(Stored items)
=== Section Start ===
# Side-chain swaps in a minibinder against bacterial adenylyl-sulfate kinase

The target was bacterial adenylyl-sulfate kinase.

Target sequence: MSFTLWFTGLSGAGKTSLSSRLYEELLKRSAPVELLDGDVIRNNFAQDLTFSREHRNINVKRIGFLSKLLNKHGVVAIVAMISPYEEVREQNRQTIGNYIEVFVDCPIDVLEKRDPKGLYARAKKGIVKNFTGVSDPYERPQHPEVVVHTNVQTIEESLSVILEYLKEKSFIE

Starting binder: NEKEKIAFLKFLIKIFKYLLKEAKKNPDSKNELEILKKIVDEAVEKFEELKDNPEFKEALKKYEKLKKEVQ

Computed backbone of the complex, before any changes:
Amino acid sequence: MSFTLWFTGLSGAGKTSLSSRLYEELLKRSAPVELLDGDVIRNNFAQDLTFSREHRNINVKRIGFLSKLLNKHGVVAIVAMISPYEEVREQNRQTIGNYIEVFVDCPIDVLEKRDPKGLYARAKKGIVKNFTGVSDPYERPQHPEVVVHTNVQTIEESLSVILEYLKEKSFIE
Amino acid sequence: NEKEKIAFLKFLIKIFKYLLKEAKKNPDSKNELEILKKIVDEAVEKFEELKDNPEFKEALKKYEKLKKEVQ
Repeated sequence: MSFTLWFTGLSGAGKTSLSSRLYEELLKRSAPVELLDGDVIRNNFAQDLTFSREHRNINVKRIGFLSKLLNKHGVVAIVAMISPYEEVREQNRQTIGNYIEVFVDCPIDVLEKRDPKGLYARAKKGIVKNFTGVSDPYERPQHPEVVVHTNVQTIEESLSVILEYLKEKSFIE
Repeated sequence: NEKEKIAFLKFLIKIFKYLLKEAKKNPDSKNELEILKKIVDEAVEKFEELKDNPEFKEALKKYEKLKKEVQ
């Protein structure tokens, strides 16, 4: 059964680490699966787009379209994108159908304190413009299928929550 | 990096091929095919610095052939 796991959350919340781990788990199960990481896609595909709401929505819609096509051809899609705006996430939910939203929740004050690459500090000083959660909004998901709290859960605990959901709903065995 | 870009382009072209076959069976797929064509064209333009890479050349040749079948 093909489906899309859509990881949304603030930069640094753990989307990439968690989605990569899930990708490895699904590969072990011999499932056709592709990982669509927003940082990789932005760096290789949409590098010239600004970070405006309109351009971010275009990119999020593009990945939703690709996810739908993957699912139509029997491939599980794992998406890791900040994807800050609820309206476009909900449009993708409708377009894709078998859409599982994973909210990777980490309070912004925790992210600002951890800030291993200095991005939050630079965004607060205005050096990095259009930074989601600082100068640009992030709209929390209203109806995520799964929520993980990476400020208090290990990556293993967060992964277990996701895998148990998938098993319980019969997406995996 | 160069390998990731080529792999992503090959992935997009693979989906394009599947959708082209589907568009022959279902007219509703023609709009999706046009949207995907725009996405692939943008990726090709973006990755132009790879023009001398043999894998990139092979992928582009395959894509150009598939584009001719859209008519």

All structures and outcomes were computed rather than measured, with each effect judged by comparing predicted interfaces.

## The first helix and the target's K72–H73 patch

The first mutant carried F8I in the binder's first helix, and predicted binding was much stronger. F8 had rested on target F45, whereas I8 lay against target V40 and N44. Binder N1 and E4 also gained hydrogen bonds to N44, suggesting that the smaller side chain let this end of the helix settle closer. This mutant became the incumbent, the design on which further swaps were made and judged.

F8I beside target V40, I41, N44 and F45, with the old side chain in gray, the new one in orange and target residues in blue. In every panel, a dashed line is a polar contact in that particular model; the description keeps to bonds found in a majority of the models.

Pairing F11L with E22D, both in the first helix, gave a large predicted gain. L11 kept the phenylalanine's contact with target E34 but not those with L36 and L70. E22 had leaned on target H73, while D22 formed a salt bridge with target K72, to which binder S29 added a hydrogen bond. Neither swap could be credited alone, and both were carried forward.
=== Section End ===
=== Section Start ===
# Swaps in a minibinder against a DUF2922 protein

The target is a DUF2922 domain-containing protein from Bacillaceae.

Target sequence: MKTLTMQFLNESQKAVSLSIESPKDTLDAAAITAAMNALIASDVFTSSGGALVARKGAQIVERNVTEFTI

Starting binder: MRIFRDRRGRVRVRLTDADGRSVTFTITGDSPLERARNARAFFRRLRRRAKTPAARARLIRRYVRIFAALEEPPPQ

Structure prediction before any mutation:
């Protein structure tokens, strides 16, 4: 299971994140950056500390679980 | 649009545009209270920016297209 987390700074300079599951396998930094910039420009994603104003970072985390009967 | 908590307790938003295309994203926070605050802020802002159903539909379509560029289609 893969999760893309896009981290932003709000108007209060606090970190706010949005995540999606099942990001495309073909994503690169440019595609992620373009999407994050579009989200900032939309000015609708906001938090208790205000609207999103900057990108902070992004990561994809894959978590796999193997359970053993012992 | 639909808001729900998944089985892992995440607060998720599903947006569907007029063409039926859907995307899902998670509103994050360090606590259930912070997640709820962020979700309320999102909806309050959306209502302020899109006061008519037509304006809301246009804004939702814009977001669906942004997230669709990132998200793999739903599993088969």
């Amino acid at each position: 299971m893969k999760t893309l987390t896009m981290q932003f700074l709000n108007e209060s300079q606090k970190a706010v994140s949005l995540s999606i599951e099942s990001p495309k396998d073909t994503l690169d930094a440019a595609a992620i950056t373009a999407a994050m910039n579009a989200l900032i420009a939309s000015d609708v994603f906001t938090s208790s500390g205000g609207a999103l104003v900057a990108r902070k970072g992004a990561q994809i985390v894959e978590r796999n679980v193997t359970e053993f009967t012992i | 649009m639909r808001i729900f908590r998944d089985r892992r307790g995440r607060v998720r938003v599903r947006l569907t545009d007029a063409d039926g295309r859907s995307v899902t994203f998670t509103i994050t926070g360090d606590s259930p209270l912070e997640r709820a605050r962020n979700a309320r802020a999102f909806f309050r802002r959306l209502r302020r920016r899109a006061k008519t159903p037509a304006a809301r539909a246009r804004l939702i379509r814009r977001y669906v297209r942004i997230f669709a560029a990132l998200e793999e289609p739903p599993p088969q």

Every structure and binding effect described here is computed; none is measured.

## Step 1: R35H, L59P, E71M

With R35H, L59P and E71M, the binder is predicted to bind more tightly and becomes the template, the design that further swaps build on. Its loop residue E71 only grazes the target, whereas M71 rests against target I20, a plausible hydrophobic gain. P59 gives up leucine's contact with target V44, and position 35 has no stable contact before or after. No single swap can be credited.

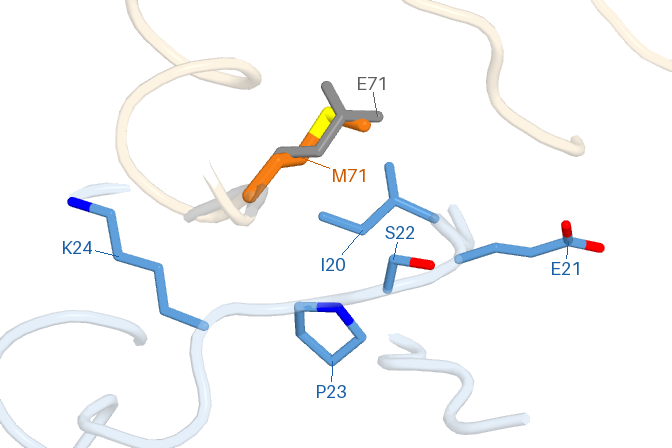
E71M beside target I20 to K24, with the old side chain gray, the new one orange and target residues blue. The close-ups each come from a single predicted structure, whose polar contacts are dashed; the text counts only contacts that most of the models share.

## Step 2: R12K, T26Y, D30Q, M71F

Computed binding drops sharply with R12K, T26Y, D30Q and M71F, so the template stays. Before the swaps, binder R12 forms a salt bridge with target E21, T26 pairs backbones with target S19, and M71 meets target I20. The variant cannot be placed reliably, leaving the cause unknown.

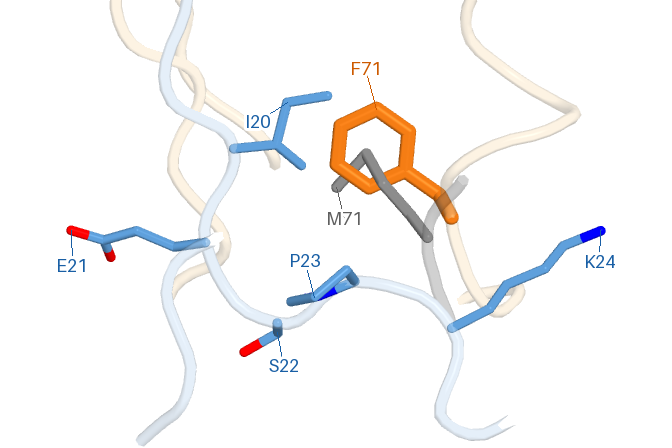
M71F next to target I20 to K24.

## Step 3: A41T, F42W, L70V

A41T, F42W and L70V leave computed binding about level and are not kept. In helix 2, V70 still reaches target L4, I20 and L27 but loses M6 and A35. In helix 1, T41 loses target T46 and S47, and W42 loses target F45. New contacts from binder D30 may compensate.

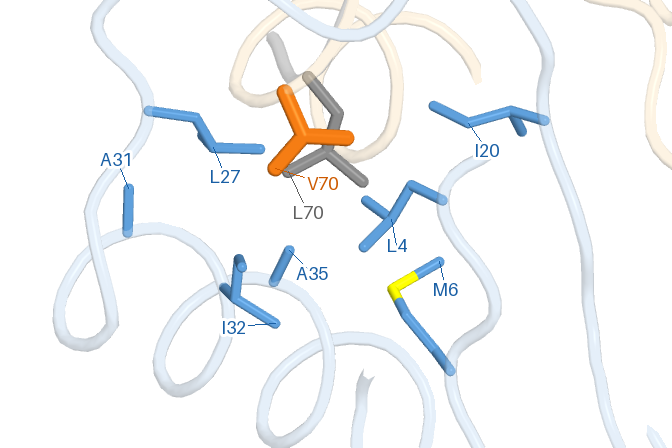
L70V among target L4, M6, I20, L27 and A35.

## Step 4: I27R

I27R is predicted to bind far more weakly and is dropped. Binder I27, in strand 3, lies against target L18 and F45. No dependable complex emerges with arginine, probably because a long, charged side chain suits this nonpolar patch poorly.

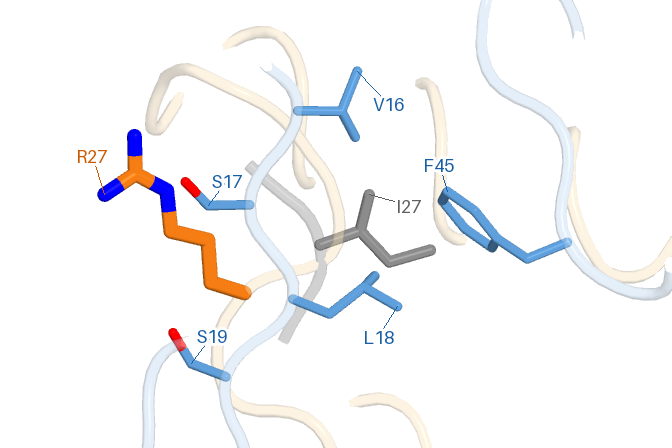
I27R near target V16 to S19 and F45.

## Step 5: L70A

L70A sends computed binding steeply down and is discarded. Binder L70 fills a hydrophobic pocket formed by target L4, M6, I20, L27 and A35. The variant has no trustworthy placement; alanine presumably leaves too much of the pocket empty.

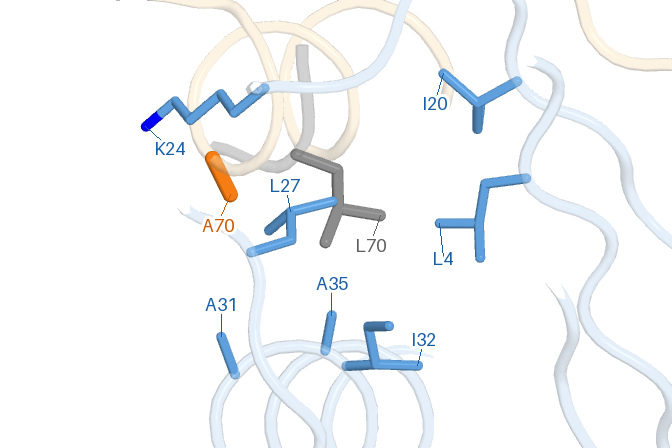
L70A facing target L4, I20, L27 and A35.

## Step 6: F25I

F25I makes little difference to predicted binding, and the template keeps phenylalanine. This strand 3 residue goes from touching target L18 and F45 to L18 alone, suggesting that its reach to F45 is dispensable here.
=== Section End ===
◆ Task to carry out:
Number of lines above with the word "from": supply it alone.

◆ Solution for this exercise:
4